Special Features:  n/a 

 


 

Review:

Maziar Bahari’s documentary examines the pivotal period between 1951-1953 in which Iranian cabinet minister Mohammad Mossadegh was elected Prime Minister and proceeded to nationalize the country’s oil industry after 40 years of control by the British Ango-Persian Oil Company (later to become BP), and whose progressive goals were ultimately thwarted by coup led by the CIA at the behest of Britain’s MI6.

According to Bahari’s research, Mossadegh had initially wanted the same terms enjoyed by African and Middle Eastern countries, a straight 50/50 split of resources with U.S. oil companies, but a stubborn A-P’ wanted to hold onto their 51% ownership of the extraction, refining, and distribution of the country’s oil, earning the company twice as much income as Iran.

A-P’s reasoning was classically colonial / corporate arrogance: they extracted the oil, built the industry’s infrastructure, and went through the trouble to send the oil to international markets, so why shouldn’t they maintain top-to-bottom control?

Mossadegh orchestrated protests among the workers, and when he came to power in 1951, moved for industry nationalization, which forced A-P to pressure the British government to install a ban on Iranian oil exports. The contemporary echoes of this policy are starkly familiar, and yet for a while it seemed Mossadegh had the upper hand, ultimately succeeding in his plans for nationalization.

A-P’s fears, and probably those of U.S. firms, were clear: if Mossadegh’s efforts worked, there’s no reason other former British and European colonies in Asia and Africa could succeed in reclaiming their natural resources. The deep concern of A-P is understandable, given England had lost control of India, their biggest South Asian colony, in 1947.

The CIA’s involvement which ultimately led to Mossadegh’s ousting, trial, 3 year jail term, and house arrest until his death in 1967, played out like the grand finale of an elaborate chess game between colonial powers, with a country’s oil reserves as the top prize. Maneuvers included pitting local Communists against religious leaders, the Soviets wanting to acquire control in southern territories and install a puppet regime, and Iran’s forced shuttering of the British embassy when an earlier coup was revealed. Folded into this complex series of twisting conflicts was Iran’s monarch, the Shah, who maintained favourable relations with Britain and the U.S.

What ultimately emerged from the 1953 coup d’tetat was a formula that could be repeated in other countries when progressive socialist, nationalistic leaders got too uppity for oil corporations: play up local political and religious rivalries, deepen the fear of Communism, and create enough agitations to motivate the right factions to ultimately gain power and maintain favourable relations with western countries.

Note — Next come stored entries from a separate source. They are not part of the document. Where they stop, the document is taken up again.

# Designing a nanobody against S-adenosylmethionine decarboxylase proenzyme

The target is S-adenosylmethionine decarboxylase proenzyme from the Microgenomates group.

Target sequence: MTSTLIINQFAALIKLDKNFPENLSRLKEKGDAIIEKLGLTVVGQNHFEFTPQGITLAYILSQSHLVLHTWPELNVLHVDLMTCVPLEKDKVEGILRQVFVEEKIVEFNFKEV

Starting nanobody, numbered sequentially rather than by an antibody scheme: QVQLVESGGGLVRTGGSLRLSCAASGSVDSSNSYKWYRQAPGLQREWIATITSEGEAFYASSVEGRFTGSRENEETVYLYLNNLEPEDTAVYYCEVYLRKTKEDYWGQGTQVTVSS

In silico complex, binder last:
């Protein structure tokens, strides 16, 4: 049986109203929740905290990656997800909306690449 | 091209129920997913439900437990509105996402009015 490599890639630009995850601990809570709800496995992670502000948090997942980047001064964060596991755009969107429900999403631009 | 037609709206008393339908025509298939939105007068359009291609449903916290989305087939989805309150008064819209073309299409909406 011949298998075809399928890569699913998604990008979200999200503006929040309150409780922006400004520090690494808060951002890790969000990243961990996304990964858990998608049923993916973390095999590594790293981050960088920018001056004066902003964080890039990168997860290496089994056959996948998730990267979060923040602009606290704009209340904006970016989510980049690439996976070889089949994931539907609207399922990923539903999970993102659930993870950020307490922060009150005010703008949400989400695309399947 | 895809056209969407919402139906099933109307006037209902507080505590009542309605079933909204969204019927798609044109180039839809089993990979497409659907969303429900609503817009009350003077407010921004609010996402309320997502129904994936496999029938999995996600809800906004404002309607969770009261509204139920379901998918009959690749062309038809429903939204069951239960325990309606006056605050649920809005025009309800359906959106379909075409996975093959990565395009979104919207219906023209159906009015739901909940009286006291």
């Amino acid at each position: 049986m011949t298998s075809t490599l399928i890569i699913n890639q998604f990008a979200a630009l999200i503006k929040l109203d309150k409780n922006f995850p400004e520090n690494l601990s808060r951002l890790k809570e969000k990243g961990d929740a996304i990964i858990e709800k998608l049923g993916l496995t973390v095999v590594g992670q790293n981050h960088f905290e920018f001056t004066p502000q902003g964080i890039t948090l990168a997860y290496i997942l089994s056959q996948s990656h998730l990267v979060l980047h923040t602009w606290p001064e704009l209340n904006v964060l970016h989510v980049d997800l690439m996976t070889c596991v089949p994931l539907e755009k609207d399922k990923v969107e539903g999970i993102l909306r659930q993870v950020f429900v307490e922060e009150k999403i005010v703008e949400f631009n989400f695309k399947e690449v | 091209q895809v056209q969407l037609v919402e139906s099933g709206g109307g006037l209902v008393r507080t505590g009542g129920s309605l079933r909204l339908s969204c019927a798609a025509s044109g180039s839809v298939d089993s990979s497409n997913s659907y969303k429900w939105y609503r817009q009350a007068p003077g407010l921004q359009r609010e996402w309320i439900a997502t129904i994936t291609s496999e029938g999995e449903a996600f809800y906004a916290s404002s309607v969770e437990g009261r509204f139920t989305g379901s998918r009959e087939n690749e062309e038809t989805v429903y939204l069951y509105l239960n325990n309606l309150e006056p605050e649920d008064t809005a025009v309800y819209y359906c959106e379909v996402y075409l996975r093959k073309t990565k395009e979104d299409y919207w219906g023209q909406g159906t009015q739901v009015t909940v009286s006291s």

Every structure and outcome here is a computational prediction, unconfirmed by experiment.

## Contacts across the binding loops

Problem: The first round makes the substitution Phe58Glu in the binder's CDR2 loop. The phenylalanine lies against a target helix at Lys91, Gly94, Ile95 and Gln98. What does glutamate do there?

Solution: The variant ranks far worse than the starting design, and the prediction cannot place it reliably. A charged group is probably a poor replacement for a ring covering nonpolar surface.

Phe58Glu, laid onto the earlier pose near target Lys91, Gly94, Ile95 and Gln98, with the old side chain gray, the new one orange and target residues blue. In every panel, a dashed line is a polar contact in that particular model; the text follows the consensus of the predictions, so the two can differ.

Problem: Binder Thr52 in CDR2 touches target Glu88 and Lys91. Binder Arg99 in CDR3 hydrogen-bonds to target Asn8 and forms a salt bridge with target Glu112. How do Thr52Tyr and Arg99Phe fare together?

The events which led to the Shah’s return and lengthy rule are sometimes bewildering, but like Mossadegh, the Shah had to struggle with religious leaders who similarly wanted more power, and represented a substantive mass of conservative, working class, and rural citizens who felt increasingly disenfranchised. The boiling resulted in the 1979 Islamic Revolution which transformed the former monarchy into a clergy-run state.

Packed with stills, archival news footage, audio, and significant interviews, including former Mossadegh aides, rivals, descendants, and a former British Foreign Office diplomat, Bahari’s doc is a valuable primer on a pivotal period in Iran’s complex 20th century history. Portions of Ganesh Anandan’s music were chopped up and oft-repeated throughout the film, but his use of frame drum and dulcimer add an especially poignant tone to this edifying film.

Maziar Bahari’s recent directorial work is the documentary To Light a Candle (2014), and some of his prior work is available online, including Mohammad and the Matchmaker (2004) and And Along Came a Spider (2003) on YouTube; and Reporters in Iraq (2005),  An Iranian Odyssey: Mossadegh, Oil and the 1953 Coup (2010), and From Cyrus to Ahmadinejad: The Not So Secret Iran-Israel War (2012) on Vimeo.

His 2009 incarceration in an Iranian jail was recently dramatized by Jon Stewart in the film Rosewater (2014).